▸ **DESCRIPTION OF THE TASK**
Among the records that follow, set down only the lines from the one containing "Starting binder, heavy" to the one containing "A model of the", both included, exactly.
*** Opening of DATA PROVIDED ***
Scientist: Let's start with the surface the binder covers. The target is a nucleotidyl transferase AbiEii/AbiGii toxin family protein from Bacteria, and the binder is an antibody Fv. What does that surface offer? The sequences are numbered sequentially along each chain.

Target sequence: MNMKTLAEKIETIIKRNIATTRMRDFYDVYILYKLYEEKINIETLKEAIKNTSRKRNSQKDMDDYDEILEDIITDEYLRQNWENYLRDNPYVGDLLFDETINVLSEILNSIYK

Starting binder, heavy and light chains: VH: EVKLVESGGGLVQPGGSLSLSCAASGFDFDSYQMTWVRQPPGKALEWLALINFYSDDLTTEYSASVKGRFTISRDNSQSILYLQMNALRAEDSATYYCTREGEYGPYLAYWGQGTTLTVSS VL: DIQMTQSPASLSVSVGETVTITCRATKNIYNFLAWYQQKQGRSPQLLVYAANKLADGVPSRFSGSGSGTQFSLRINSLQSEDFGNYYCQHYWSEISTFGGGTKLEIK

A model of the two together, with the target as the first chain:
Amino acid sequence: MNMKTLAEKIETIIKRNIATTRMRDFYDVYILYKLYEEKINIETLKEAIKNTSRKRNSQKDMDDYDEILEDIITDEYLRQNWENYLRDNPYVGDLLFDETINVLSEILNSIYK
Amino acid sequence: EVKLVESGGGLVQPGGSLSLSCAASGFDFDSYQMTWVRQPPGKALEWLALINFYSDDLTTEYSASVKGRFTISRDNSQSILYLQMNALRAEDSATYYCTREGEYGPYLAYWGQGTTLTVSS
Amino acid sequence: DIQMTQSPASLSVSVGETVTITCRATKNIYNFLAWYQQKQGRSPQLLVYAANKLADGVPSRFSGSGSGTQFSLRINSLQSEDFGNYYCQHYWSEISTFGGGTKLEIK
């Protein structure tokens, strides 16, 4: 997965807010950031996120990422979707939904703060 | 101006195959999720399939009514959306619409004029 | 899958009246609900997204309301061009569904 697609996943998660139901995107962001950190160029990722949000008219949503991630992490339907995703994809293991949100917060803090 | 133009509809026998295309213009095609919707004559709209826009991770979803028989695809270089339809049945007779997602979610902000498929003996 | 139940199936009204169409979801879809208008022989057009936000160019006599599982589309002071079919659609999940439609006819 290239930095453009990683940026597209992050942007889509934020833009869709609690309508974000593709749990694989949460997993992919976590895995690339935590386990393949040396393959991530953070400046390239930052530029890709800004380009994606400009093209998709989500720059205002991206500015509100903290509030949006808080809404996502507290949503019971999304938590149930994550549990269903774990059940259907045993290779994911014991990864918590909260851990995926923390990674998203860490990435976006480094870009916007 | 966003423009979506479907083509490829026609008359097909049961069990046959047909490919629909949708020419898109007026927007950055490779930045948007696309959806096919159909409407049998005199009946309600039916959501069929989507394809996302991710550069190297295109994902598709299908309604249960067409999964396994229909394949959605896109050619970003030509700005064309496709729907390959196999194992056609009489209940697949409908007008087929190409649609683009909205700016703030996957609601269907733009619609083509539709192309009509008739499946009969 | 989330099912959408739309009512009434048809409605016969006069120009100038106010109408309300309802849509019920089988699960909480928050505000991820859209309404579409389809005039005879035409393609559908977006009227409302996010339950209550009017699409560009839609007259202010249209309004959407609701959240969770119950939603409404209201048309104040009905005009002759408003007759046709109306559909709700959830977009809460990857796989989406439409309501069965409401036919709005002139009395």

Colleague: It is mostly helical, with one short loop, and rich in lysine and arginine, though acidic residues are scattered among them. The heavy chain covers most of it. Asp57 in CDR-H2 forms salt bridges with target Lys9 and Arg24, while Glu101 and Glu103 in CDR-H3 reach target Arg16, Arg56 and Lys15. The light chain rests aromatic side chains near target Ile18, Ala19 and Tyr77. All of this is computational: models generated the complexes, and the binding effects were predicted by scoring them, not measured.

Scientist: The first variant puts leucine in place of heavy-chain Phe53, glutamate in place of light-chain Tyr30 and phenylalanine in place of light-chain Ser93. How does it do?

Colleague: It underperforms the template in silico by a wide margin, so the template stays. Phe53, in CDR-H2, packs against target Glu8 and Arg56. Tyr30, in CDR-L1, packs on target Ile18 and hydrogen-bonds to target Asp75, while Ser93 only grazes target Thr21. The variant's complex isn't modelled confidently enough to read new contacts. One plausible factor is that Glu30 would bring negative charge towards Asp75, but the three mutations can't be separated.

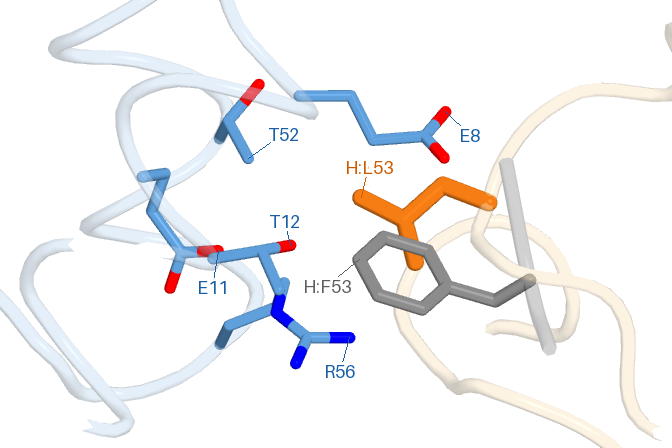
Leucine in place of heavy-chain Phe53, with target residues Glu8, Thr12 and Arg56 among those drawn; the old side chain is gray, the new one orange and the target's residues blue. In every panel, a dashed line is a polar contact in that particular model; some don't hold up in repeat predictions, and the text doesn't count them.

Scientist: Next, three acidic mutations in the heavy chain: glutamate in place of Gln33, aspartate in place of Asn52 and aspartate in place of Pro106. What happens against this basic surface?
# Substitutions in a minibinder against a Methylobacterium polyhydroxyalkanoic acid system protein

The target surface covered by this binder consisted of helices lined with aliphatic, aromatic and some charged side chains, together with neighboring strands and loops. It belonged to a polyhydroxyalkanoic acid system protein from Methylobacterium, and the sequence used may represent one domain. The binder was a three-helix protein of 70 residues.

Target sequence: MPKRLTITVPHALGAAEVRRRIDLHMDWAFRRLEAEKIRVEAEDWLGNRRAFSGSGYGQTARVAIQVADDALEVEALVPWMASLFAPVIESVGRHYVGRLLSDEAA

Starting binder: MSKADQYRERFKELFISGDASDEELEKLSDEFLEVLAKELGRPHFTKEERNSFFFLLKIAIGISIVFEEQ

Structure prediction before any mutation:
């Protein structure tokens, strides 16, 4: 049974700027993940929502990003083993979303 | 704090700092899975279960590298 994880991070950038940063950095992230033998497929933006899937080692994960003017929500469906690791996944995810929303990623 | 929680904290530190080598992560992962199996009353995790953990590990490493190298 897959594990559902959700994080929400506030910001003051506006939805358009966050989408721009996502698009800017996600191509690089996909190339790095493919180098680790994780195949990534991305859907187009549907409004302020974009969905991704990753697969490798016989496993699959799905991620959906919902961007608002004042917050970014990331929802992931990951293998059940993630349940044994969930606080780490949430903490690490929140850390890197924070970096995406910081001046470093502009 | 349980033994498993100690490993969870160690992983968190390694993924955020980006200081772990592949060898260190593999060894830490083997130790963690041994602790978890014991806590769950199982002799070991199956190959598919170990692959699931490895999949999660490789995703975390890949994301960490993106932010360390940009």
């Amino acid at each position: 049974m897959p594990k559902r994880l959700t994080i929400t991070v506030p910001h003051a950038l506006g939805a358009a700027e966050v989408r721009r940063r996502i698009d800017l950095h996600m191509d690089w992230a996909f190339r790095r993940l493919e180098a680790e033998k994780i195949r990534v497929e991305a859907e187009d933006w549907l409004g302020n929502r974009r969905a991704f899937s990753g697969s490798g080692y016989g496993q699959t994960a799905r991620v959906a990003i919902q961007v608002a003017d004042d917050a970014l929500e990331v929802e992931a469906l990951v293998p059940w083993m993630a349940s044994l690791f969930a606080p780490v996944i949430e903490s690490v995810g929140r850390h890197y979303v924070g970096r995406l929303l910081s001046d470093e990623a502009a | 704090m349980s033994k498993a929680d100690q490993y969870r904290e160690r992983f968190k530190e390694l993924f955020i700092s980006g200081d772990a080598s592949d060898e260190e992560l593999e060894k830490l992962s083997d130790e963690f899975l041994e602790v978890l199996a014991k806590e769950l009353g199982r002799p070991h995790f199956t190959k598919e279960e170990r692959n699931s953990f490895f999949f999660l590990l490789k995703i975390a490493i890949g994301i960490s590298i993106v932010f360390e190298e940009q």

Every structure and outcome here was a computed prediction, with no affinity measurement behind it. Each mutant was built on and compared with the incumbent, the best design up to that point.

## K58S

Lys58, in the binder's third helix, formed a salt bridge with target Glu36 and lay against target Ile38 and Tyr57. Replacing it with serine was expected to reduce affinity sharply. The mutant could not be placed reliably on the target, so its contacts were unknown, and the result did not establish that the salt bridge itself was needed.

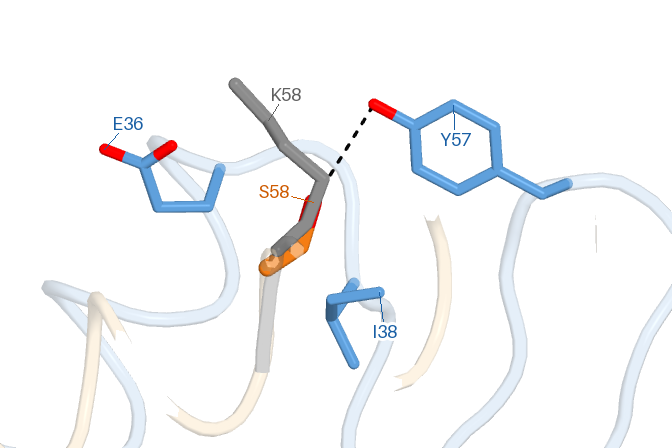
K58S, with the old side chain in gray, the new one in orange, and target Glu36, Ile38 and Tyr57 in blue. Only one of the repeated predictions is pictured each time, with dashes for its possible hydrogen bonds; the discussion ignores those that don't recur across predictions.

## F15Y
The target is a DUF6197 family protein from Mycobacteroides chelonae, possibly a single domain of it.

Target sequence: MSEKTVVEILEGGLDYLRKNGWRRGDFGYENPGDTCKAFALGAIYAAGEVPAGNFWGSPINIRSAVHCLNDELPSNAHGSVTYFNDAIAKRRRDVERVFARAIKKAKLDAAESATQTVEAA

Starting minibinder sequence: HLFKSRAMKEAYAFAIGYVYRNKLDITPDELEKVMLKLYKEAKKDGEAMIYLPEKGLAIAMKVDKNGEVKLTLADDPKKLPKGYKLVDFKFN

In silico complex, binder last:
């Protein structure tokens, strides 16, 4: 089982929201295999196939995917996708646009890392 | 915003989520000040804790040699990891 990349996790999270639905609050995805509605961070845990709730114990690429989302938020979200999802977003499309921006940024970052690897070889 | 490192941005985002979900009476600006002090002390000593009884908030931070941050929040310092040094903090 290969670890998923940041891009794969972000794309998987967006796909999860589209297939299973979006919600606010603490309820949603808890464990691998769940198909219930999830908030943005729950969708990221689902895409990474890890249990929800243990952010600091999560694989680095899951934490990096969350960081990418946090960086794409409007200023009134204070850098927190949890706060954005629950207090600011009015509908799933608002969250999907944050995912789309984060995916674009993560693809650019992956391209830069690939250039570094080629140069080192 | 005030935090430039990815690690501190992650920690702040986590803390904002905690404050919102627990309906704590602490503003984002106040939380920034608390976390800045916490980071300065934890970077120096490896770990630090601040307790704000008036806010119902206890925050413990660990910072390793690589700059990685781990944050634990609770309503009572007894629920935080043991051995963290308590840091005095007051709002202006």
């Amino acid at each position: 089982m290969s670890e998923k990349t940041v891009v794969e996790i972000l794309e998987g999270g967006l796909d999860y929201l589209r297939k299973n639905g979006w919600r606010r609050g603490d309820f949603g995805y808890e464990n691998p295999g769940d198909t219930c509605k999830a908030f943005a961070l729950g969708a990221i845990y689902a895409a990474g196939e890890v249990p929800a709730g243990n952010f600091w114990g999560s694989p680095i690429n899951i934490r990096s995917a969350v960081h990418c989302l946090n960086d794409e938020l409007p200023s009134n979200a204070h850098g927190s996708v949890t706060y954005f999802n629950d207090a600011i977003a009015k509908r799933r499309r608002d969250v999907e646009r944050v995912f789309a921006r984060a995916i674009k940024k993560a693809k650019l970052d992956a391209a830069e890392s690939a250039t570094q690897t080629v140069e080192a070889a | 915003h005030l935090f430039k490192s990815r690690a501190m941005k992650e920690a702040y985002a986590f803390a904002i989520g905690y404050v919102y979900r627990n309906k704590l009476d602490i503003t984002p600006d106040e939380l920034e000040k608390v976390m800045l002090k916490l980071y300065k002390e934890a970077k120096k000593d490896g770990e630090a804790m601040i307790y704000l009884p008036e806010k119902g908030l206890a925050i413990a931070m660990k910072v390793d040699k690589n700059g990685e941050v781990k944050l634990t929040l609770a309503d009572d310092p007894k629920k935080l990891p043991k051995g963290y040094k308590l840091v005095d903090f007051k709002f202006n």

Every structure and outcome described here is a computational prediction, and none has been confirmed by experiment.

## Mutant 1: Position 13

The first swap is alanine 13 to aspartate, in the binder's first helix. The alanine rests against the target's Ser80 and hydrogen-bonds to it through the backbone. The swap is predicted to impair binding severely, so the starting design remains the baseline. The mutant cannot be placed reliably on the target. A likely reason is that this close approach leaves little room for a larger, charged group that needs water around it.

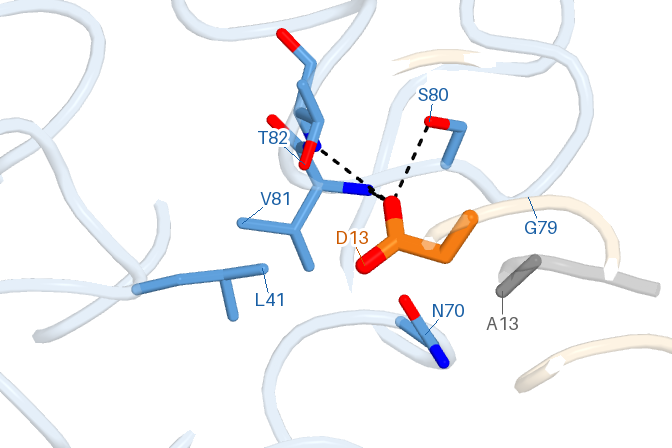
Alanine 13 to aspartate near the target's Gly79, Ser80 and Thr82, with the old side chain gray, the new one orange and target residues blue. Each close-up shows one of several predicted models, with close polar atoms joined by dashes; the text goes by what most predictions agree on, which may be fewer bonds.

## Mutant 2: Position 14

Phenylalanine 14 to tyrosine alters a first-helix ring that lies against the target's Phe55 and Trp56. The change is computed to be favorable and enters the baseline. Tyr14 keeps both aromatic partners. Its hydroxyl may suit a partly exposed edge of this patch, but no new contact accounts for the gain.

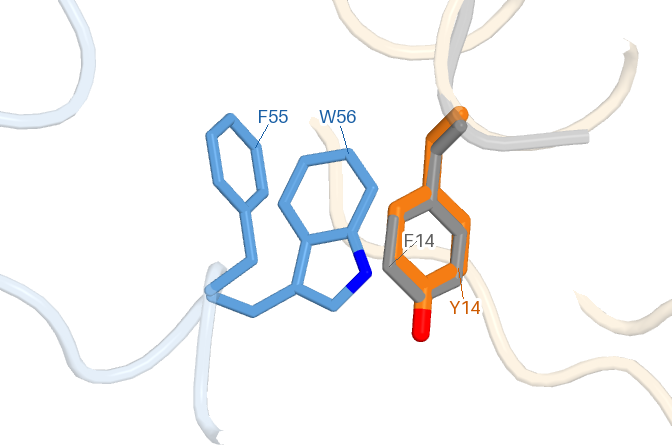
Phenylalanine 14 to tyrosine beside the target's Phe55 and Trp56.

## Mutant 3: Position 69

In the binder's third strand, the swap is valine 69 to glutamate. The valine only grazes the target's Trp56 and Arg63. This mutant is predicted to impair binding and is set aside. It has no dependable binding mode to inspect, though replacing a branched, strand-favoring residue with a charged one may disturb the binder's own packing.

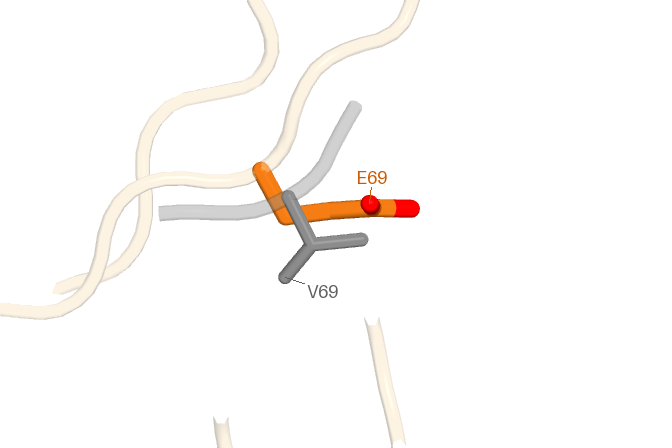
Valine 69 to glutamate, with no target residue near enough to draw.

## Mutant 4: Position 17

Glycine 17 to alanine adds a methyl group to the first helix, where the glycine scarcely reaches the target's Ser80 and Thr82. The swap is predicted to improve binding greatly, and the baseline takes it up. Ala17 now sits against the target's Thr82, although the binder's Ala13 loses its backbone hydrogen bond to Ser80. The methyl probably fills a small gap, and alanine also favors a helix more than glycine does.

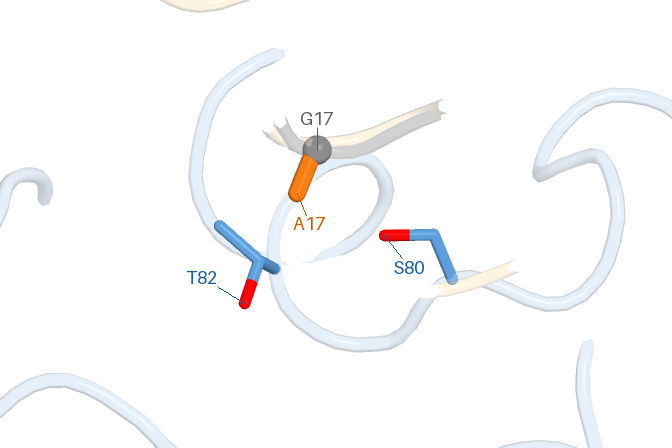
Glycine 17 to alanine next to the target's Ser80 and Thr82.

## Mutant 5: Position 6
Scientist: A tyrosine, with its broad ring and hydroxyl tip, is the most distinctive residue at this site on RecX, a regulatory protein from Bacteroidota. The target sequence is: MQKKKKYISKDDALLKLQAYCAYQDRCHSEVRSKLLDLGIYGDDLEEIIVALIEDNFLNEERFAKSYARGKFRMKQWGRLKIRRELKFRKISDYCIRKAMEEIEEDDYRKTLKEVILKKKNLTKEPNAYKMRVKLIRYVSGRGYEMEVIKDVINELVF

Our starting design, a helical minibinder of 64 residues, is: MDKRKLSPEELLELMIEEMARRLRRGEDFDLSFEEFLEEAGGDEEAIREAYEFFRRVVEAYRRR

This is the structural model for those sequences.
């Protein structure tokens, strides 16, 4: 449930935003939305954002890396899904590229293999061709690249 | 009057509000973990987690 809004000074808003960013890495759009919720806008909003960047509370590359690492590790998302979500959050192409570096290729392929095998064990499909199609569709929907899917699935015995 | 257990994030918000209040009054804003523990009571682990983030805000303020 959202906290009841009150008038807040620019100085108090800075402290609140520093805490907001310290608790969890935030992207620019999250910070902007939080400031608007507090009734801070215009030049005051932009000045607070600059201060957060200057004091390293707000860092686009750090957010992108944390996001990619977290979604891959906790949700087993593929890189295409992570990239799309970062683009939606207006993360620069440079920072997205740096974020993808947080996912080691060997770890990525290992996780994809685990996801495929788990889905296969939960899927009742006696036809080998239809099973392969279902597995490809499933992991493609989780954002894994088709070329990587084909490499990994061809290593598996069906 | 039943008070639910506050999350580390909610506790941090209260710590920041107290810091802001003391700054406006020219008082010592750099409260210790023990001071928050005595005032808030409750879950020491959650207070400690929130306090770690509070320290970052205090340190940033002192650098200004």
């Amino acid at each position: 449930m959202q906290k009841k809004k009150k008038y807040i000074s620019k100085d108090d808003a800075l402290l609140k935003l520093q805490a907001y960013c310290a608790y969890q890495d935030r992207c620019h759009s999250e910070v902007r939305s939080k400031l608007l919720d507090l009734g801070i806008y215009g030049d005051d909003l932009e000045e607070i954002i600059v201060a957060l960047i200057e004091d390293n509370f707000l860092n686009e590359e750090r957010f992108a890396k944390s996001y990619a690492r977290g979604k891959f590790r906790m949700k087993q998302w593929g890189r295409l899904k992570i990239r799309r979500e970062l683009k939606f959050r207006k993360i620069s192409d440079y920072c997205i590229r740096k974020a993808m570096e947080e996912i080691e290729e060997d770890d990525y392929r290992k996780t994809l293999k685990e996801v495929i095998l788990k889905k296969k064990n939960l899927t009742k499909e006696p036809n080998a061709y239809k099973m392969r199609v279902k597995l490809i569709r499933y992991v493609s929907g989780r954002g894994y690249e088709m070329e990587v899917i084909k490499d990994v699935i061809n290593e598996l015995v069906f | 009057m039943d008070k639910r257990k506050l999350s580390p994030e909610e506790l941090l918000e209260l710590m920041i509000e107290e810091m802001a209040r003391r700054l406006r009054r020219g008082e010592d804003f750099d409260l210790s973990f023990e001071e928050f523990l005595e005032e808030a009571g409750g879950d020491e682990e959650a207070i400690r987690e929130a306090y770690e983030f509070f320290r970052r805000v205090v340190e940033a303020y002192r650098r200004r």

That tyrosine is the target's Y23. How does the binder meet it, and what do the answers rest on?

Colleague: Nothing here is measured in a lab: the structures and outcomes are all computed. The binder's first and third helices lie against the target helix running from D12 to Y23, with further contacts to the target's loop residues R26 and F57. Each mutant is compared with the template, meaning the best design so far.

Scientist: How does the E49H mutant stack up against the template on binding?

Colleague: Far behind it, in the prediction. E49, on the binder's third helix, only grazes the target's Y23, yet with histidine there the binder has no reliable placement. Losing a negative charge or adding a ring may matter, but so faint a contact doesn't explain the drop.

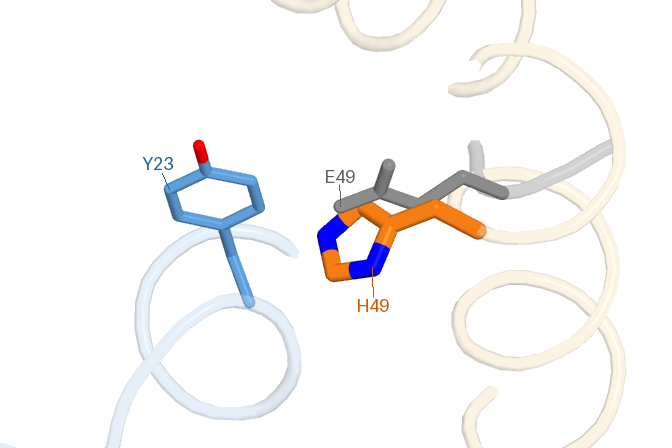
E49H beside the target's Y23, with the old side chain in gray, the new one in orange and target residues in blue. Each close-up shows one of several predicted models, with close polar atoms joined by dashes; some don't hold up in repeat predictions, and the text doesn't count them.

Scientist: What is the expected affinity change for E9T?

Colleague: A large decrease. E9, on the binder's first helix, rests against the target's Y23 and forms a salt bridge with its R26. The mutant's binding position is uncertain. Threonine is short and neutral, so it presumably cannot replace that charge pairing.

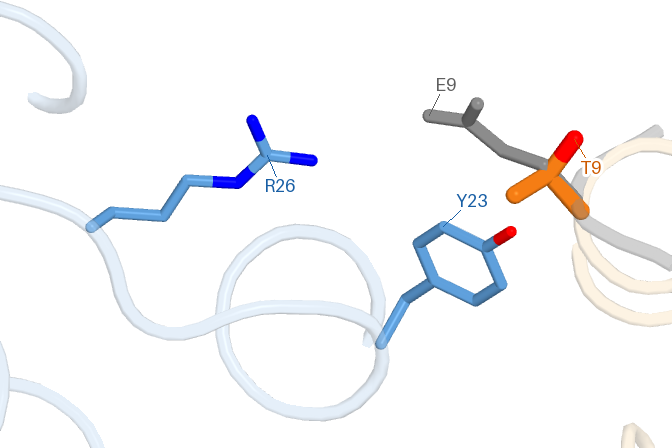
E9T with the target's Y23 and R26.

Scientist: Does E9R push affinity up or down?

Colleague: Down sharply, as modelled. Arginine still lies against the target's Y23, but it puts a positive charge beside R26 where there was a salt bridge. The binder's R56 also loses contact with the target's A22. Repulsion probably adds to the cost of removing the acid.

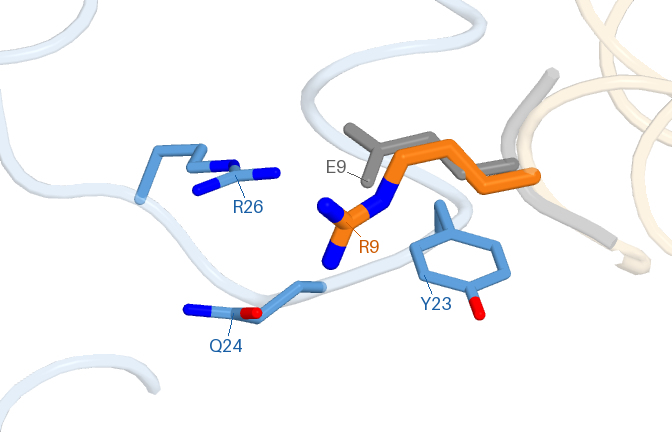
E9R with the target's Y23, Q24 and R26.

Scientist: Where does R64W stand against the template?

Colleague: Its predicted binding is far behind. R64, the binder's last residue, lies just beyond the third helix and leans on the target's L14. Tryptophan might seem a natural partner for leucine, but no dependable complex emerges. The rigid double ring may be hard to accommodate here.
*** Close of DATA PROVIDED ***
▸ **ANSWER TO THIS TASK**
Starting binder, heavy and light chains: VH: EVKLVESGGGLVQPGGSLSLSCAASGFDFDSYQMTWVRQPPGKALEWLALINFYSDDLTTEYSASVKGRFTISRDNSQSILYLQMNALRAEDSATYYCTREGEYGPYLAYWGQGTTLTVSS VL: DIQMTQSPASLSVSVGETVTITCRATKNIYNFLAWYQQKQGRSPQLLVYAANKLADGVPSRFSGSGSGTQFSLRINSLQSEDFGNYYCQHYWSEISTFGGGTKLEIK

A model of the two together, with the target as the first chain:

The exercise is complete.